Пресса опаздывала. Гарольд демонстративно взглянул на часы, встряхнул их, поднял одно из ушей своей шапки и прислушался, а потом начал семенить туда-сюда, напоминая нечто среднее между Дягилевым и Винни-Пухом. Голубь, по-видимому рассудив, что движение сможет отогреть его крылья, слетел с дверей и принялся ходить вместе с ним. Гарольд прекрасно понимал, что люди обращают на него внимание, и удостаивал редких прохожих любезным кивком. Большинство его узнавали — в конце концов, он уже много лет был главным режиссером городского театра, другие, как явствовало из их взглядов и произносимых шепотом замечаний, понимали его значительность. Ведь Гарольд расхаживал с нарочитой величавостью, в которой сочетались напряженная творческая работа на репетициях, пышность премьерных спектаклей и блистательные последствия артистических пирушек.

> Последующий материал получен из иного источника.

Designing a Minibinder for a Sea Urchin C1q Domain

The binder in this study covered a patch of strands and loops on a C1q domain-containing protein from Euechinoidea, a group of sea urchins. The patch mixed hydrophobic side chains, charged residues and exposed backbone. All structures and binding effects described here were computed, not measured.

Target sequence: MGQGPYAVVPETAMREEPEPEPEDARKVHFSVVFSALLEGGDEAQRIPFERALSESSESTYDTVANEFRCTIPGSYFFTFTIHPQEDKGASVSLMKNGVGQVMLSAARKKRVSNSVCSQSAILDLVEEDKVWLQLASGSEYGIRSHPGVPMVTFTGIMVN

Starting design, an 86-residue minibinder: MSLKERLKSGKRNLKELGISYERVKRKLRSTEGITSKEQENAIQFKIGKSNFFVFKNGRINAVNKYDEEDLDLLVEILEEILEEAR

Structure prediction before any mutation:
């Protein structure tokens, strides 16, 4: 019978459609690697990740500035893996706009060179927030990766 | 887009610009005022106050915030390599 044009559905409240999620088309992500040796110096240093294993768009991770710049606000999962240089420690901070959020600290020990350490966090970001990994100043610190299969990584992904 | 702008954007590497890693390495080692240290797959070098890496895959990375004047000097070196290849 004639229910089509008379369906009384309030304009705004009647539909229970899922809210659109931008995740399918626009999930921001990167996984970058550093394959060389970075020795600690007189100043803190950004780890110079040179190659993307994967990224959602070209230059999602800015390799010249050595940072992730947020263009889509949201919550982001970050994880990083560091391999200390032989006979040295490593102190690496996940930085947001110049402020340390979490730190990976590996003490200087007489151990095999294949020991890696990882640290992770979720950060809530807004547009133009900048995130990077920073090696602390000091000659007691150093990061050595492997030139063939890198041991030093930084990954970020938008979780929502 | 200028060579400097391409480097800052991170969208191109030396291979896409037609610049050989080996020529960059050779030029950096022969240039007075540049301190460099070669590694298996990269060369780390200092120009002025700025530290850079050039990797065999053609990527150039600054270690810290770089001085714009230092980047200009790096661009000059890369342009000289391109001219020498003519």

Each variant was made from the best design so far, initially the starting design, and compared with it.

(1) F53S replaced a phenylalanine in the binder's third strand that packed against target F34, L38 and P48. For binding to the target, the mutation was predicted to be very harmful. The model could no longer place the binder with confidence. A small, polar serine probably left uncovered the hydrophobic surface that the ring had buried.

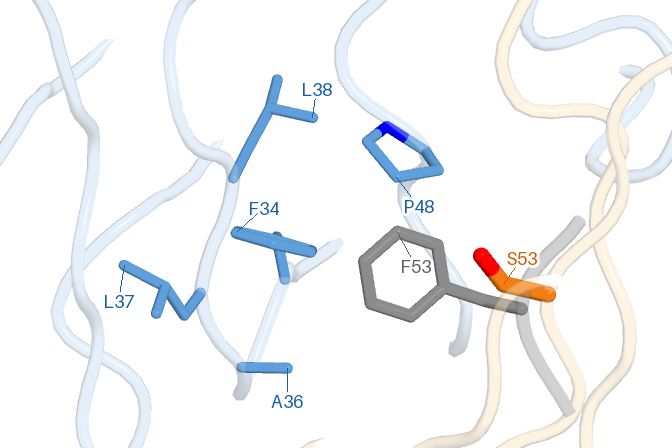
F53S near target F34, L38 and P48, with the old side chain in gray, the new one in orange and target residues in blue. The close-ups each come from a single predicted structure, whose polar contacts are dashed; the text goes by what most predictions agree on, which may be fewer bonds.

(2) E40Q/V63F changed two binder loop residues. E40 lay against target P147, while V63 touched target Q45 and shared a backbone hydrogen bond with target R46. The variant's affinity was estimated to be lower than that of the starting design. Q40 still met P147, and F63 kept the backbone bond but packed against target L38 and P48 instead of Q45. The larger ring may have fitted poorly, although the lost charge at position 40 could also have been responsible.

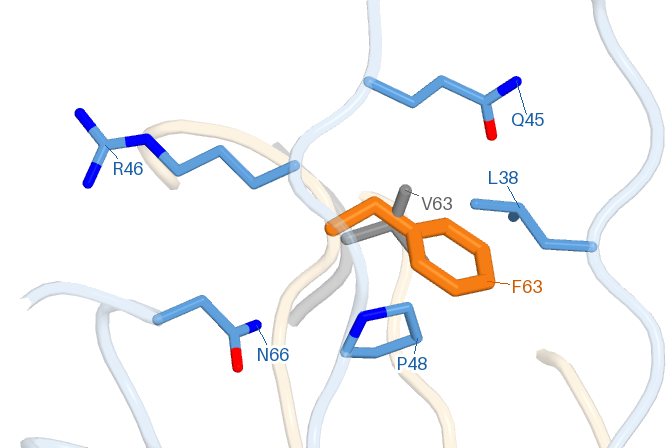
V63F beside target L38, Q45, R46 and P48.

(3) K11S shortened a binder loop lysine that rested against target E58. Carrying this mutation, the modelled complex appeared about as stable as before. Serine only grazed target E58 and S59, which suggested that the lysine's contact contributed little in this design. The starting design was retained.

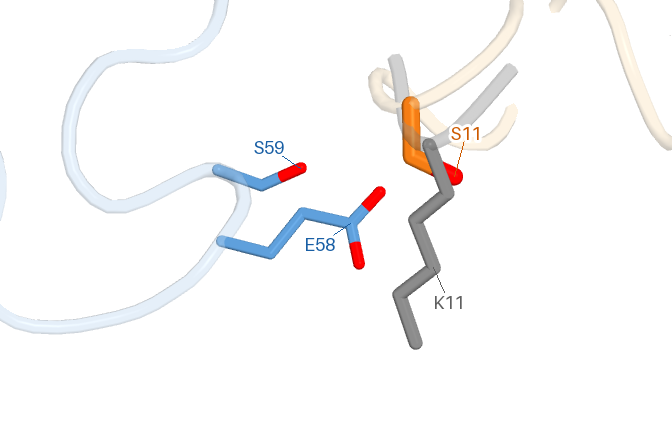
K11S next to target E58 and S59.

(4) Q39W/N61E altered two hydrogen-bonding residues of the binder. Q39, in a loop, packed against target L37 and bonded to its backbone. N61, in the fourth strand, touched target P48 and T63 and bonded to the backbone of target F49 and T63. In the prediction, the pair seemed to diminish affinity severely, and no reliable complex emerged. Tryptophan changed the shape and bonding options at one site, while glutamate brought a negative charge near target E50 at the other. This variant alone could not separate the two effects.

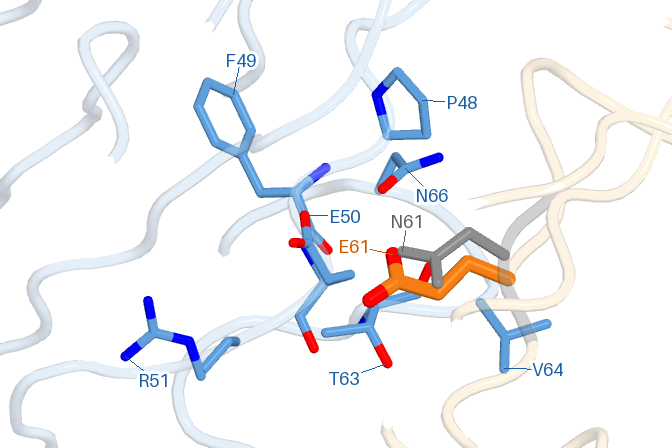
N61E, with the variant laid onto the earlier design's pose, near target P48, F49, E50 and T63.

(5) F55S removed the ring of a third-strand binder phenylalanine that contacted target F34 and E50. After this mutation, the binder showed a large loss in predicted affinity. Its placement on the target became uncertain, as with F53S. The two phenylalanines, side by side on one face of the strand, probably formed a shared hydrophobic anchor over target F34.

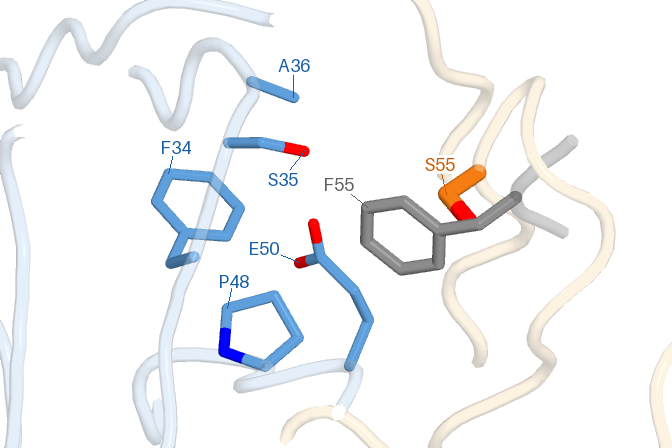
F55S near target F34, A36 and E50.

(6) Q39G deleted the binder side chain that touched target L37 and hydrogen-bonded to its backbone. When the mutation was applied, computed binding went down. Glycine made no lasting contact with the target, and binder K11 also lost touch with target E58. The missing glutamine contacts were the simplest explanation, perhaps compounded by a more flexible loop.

Иногда, чтобы лишний раз осознать необычайную высоту своего положения, Гарольд слегка мучил себя какими-нибудь чарующими и тревожными видениями наяву и сейчас, чтобы скоротать время, погрузился в одну из таких грез. Он вообразил, совсем как Мария-Антуанетта, разыгрывавшая из себя доярку в Трианоне, будто он живет в Каустоне и ничего собой не представляет. Просто еще один тупица среднего возраста. Он видел, как в ротарианском клубе напыщенно обсуждает с другими занудами местный сбор средств или, того хуже, служит в приходском совете, где можно потерять целый вечер, вникая в состояние сточных труб. И просто светится от самодовольства, хотя вся его деятельность — лишь способ заполнить пучину скуки. По воскресеньям он моет машину («форд-фиесту»), а вечером с интересом смотрит по телевизору заранее намеченные передачи. После чего строчит письмо в редакцию «Радио Таймс», указывая на огрехи в произношении или ошибки в исторических костюмах и декорациях и предвкушая, какую важность приобретет на некоторое время в глазах общества, если его письмо напечатают.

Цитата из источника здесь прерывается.